Nanotechnology firm makes reverse merger

(Nanowerk News) Verutek Technologies cleans soil. StreamScape Minerals was supposed to dig valuable minerals out of it. But the two didn’t come together over their connection to the land.
No, when Glastonbury-based Verutek last month acquired StreamScape, it was digging for something far more valuable than rights to eight unproven Canadian mineral mines: access to the publicly traded market.
StreamScape, a Nevada corporation formed to explore mine holding in British Columbia, had been traded on the Over The Counter Bulletin Board, the so-called “penny stock” market owned by Nasdaq, since 2004. It never turned a profit, but it was publicly traded.
Of course, Verutek has never made a profit either. Filings show the 14-person firm has lost $4.2 million since February 2006. But its co-founders, John Collins and George Hoag, believe they have revolutionary technologies that have a major impact on the ground remediation industry.
But they need money to bring it to market, Collins said.
Like many upstart tech firms, Verutek could have gone several routes.
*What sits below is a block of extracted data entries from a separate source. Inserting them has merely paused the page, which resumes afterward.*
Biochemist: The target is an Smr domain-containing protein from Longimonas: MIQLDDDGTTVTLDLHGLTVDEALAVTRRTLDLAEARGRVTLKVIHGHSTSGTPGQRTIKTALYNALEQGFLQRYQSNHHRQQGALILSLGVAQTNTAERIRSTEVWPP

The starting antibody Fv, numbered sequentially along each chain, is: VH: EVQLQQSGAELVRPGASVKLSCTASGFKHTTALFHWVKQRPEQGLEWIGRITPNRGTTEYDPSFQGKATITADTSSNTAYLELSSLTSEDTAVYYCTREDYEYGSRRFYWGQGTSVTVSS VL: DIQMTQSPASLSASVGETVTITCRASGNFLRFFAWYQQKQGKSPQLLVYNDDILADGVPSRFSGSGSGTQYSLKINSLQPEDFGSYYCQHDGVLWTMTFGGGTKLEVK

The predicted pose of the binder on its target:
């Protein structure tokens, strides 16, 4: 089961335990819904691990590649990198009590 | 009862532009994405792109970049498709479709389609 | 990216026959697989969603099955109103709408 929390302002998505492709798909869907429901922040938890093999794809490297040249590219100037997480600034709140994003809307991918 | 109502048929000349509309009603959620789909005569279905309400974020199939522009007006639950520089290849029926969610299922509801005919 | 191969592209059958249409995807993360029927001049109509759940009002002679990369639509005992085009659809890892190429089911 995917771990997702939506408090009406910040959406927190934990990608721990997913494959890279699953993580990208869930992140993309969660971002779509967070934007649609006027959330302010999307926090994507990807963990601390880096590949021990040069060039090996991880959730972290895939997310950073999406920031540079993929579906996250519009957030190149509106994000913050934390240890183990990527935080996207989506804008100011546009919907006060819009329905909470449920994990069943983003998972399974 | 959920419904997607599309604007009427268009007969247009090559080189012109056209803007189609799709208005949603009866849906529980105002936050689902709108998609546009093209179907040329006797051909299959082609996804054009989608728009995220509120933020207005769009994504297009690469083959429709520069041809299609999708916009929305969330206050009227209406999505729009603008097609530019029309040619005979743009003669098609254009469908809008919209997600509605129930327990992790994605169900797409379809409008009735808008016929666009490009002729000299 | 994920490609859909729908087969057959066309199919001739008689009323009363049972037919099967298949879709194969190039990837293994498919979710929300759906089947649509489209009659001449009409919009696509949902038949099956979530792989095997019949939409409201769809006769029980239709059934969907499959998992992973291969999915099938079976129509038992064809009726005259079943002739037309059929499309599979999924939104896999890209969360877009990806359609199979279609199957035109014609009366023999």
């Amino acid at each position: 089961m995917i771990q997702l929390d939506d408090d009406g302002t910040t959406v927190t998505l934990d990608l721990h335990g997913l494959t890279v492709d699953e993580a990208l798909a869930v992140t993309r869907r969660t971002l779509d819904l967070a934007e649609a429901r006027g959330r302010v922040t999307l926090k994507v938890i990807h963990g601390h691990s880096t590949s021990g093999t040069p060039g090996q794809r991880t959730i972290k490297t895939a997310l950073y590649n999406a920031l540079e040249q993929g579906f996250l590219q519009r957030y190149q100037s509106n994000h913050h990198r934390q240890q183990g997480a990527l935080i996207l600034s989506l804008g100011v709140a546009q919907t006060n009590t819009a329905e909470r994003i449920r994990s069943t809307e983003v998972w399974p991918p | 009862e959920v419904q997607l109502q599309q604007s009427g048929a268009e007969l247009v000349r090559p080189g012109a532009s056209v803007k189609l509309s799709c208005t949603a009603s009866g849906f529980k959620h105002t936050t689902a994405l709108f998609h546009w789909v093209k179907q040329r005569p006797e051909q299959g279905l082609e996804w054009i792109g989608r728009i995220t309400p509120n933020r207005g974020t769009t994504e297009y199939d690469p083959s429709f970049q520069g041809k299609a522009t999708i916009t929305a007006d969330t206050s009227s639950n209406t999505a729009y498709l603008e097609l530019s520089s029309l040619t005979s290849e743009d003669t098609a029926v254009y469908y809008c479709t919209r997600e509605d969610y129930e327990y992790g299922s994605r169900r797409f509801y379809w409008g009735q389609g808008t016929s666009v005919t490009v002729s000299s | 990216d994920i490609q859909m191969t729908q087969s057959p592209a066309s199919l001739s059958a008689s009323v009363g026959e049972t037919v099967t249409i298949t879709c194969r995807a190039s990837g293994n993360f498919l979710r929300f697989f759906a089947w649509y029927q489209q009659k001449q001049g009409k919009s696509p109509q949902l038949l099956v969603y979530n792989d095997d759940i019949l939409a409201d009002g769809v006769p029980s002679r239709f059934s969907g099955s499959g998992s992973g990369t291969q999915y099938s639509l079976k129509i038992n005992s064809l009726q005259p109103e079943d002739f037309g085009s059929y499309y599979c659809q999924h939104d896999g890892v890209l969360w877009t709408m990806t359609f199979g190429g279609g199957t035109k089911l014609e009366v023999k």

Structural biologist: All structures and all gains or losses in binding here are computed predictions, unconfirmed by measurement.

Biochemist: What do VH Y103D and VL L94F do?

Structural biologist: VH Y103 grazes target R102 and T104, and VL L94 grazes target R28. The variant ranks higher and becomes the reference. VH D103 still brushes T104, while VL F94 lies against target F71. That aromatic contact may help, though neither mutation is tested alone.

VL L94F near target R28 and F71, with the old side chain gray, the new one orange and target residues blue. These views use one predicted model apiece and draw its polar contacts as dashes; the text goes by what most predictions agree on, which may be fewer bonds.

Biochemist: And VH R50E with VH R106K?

Venture capitalists and angel investors were one option, but they inevitably want seats on the company’s board, control over its direction and big cuts of profits if and when they come. An IPO was an alternative, but the cost and difficulty of finding an underwriter remained major downsides, Collins said
Instead, in a process known as a reverse merger, they simply bought StreamScape, changed its name, business and ticker symbol, and issued $1.65 million in debt, which they will use to further their technology. Collins said it seemed to them the smartest, quickest way to do it.
Cash Company
Reverse mergers became popular in biotechnology circles when the IPO market seemed slowed down following the boom and bust years of the late 1990s.
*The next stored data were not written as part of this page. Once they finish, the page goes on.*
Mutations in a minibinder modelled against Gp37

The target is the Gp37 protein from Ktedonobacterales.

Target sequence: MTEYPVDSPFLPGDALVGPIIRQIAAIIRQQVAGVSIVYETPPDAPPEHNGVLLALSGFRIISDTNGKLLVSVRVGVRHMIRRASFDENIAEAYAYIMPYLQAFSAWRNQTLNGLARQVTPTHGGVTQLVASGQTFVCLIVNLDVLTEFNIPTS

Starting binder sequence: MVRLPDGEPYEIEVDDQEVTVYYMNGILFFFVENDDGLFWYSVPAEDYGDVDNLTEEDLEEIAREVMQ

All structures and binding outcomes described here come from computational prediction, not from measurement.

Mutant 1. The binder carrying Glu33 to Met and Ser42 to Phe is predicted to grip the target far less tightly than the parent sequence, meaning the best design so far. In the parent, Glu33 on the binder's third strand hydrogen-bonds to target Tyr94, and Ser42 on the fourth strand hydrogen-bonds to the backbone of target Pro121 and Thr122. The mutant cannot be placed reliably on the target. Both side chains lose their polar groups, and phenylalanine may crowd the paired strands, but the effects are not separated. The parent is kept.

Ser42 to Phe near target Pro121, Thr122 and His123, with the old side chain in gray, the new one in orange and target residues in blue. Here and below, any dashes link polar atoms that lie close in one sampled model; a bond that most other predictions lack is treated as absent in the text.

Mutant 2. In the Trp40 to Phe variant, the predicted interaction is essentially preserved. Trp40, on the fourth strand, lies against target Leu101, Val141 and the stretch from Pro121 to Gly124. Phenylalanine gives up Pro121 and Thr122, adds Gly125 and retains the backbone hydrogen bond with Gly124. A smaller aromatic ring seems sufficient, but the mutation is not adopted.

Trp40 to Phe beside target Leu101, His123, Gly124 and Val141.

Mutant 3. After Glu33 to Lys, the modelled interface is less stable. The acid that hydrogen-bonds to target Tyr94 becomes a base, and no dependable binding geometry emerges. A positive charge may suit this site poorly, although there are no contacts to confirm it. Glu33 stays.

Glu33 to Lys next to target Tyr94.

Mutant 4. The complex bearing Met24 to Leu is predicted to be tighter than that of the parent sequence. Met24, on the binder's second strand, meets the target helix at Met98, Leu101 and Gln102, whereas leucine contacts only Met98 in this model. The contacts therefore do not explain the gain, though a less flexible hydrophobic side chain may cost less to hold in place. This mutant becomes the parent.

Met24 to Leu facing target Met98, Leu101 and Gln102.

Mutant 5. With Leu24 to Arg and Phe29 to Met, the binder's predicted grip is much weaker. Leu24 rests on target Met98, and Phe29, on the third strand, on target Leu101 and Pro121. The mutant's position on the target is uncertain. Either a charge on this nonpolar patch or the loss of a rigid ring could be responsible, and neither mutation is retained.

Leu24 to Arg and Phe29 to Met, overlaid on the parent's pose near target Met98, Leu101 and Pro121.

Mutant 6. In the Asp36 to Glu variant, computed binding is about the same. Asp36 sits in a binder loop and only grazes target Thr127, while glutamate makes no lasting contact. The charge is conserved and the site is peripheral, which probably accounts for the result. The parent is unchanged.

Now, increasing numbers of nanotechnology companies like Verutek see reverse mergers as relatively easy and inexpensive way to raise money, without having to meet listing requirements of an exchange and pay an underwriter for an IPO.
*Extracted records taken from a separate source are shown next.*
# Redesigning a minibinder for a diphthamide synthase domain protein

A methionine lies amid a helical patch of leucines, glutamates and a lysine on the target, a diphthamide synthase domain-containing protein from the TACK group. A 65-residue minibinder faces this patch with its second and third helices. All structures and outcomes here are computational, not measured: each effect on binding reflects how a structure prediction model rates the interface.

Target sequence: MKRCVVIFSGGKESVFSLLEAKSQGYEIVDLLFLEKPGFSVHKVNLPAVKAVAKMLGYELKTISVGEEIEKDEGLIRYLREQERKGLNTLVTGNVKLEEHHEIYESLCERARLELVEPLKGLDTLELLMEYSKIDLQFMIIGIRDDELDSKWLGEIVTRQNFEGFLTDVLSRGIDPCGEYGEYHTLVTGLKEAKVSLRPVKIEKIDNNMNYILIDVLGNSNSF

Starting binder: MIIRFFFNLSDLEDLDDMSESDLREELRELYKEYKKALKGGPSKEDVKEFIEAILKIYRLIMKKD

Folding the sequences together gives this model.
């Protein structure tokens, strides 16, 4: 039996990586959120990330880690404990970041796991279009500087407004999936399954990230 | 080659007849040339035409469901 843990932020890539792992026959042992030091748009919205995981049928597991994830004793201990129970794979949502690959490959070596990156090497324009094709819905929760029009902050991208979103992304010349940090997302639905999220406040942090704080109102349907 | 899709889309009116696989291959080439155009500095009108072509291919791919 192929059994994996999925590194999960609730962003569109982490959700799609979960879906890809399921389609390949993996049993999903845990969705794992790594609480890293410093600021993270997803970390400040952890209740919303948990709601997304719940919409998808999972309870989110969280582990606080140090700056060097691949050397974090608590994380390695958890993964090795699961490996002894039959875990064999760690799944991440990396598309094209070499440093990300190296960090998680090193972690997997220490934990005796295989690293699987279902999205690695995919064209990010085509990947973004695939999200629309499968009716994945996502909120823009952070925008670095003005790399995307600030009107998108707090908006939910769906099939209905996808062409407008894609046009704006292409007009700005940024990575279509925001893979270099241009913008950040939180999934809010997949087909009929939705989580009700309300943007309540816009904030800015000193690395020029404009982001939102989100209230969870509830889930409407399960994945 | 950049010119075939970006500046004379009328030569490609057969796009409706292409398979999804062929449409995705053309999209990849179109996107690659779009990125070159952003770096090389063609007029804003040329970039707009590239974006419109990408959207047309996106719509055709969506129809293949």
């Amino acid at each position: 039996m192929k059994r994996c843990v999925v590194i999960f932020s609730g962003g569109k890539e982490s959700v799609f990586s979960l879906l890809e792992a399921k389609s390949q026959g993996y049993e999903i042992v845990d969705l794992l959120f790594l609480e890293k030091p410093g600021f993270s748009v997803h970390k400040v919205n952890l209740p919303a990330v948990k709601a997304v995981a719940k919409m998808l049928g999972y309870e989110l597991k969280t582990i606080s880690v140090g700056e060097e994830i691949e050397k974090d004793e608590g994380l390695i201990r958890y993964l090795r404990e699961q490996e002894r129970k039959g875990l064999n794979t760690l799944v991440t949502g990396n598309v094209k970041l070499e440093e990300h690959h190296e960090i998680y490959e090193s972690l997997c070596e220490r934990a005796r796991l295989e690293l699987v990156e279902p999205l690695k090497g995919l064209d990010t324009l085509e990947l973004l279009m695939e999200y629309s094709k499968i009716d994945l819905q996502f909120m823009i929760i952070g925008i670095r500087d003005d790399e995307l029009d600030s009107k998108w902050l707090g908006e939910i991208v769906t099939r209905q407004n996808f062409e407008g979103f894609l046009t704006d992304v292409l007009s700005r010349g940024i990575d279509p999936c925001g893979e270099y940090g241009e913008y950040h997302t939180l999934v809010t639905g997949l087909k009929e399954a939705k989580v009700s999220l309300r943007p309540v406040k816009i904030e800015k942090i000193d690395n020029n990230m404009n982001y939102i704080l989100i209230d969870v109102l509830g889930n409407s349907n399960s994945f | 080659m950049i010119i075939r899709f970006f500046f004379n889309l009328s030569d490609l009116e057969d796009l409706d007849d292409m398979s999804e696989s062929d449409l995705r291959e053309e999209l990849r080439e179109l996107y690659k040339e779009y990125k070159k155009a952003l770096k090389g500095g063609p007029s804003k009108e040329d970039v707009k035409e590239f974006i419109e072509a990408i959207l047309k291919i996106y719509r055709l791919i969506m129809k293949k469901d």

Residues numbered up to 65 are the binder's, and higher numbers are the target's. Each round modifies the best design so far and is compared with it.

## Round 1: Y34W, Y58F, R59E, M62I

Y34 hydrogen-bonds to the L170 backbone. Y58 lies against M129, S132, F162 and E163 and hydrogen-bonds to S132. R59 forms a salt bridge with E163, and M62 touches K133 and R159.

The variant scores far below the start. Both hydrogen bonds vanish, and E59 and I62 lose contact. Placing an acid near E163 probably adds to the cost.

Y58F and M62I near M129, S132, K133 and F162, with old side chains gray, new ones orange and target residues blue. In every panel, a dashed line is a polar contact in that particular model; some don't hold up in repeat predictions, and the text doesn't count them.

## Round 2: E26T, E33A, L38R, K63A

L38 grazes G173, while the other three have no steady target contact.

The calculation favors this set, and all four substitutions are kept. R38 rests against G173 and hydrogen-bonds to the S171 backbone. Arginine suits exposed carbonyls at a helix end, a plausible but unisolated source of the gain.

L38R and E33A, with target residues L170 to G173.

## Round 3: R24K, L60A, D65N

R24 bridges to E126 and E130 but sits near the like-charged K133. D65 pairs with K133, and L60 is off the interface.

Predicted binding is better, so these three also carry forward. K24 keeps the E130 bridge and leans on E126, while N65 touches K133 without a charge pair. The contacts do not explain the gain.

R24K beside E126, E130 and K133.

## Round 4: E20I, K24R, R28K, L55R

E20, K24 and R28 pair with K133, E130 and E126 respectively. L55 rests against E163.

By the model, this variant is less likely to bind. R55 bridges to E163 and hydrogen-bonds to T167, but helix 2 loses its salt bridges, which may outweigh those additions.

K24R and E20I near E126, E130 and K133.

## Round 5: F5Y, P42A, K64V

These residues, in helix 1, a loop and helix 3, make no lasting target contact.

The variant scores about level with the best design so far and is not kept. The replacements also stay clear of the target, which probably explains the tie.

What Verutek makes is a form of nanotechnology that blends “green” chemicals and techniques to purge polluted soil of things like petroleum. Common chemicals like castor oil and peroxide can be put together and dumped into soil to break down many pollutants into oxygen and carbon dioxide, explains Collins, who holds a Ph.D. in soil chemistry. The trick is in how you put them together, and Verutek has developed a type of nanotechnology that delivers them through the soil to depths of 100 feet, far below where most polluted sites require clean up.
“This is a 21st century technology for an industry that is still using 19th century technology,” Collins said.
Most remediation involves digging out the soil, trucking it off to be burned, and then replacing what is missing with earth from elsewhere.
Verutek is still perfecting some of its techniques, but were emboldened several months ago when they demonstrated to the State of New York how their product worked when it completed a remediation of land polluted by a century-old factory in Long Island.
Now, with an infusion of cash from investors, Collins said he and Hoag, who founded the Environmental Research Institute at the University of Connecticut, will be able to expand and develop Verutek into a more marketable technology.
Collins said the company will use that money to move from Glastonbury into a larger lab and office space in Bloomfield, and to continue developing new nanotech treatments for soil remediation.
“I really feel like this technology is going to change the entire industry, and be quite profitable,” Collins said.
Maybe. If it does, it means the path to profitability clearly ran through a Canadian mine shaft.